Mais le demi-dieu semble avoir une idée, et il la partage avec enthousiasme avec Theodore. Theodore qui visualise la chose avec confusion. "L'air, ça devrait pas plutôt étendre les flammes ?" Il se rappelle d'un reportage vu sur la télé en noir et blanc d'un motel délabré, des années plus tôt, en partageant une barquette de frites avec Jules. "Je suis pas sûr que ça marche, mais c'est un peu notre seule option." Il ajoute finalement, en haussant les épaules. Ce n'est pas sa colonie, peu lui importe si les nymphes partent en révolution. Ce qu'il veut, c'est rentrer au camp, et se plaindre à Teagan avant de retrouver son lit à la maison deux. Pas se retrouver embarqué dans un lieu au sujet duquel on lui a donné mille avertissements.

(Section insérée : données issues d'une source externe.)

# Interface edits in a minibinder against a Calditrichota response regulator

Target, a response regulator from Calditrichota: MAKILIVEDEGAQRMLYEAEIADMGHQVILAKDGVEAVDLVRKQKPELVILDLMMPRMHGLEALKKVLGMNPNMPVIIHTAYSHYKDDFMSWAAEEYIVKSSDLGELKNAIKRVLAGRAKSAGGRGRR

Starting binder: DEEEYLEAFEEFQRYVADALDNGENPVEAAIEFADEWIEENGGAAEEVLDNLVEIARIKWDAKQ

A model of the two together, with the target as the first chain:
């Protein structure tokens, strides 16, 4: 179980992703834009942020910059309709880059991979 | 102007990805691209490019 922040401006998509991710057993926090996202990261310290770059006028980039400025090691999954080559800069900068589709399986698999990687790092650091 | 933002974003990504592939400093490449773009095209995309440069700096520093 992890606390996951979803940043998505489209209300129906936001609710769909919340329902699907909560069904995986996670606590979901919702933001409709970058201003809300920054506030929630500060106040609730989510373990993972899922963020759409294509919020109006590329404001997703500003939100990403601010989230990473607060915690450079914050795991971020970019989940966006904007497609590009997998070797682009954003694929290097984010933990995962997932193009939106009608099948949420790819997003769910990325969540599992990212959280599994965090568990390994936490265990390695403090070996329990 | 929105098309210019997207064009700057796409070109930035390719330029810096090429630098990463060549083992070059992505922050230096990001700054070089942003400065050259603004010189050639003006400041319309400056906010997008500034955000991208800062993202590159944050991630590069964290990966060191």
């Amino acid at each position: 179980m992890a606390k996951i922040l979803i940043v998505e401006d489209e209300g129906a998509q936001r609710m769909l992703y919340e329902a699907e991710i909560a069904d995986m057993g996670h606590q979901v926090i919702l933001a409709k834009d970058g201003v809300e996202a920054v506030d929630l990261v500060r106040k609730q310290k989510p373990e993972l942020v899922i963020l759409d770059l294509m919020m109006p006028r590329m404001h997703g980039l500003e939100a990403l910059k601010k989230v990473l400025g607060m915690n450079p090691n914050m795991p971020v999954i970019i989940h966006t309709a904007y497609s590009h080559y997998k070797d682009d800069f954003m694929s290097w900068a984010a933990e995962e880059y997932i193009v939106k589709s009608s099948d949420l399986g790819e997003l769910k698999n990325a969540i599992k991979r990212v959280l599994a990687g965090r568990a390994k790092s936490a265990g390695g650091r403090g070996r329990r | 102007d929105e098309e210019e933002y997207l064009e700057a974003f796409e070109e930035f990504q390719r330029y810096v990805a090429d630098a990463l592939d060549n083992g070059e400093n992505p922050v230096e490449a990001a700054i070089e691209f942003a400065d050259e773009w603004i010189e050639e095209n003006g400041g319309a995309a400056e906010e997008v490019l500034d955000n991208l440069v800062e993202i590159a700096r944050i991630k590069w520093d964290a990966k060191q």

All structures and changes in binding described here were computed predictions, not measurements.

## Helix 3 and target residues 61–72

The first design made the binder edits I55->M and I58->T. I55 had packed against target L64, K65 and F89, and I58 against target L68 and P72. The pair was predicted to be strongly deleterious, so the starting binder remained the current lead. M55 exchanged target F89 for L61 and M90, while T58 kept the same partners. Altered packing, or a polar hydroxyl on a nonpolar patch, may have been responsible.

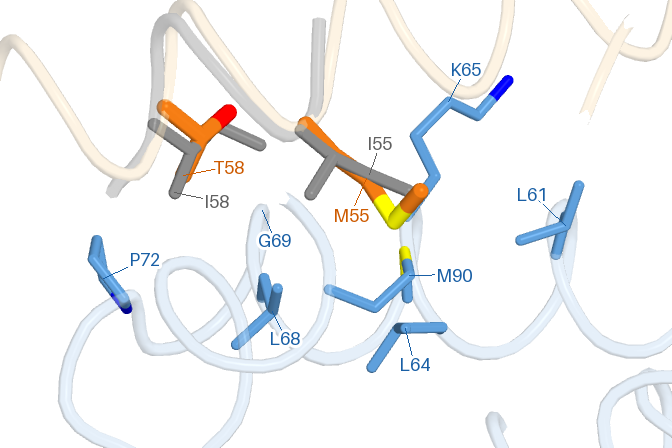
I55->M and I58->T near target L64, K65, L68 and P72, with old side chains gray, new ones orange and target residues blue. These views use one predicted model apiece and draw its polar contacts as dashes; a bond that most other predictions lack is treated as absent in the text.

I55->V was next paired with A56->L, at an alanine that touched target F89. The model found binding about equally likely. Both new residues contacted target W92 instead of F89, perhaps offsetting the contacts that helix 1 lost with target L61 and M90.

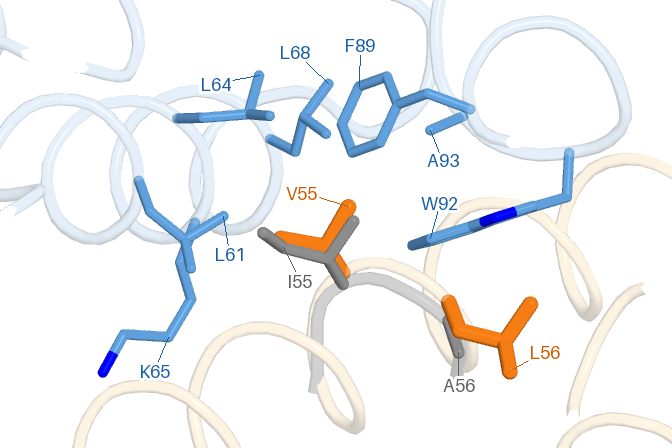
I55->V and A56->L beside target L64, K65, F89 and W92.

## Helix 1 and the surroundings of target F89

Mais évidemment, les choses ne sont pas si simples. Jamais, pour Theodore. Le bruissement derrière eux lui fait penser qu'il s'agit d'une énième nymphe. Bien sûr que non, ce serait trop facile. Trop simple. Quand ils se retournent, c'est le regard vicieux des deux empousai qui les cloue sur place. Theodore se fige. Il en a déjà rencontré, longtemps auparavant, avec Jules, puis avec Declan. Elles sont sournoises, mauvaises. Elles haïssent les demi-dieux de toutes les fibres de leurs êtres. Et elles aiment probablement traîner dans les bois alentours à la colonie, à la recherche de nourriture ou de victimes. Theodore fait un pas en arrière, son estomac noué. "Je pense que le feu peut attendre." Derrière eux, le feu crépite, mais Theodore l'ignore. Tous ses muscles sont tendus, sa concentration sur les monstres, et son bracelet brésilien dénoué, au cas où. Les empousai s'avancent, les dévisagent avec gourmandise. Elles ronronnent presque, quand elles les saluent. Theodore voudrait disparaître. "T'as une idée ?" Si le demi-dieu essaie de l'embarquer à la colonie, il devra se débrouiller seul avec les empousai. Hors de question qu'il mette les pieds là-bas.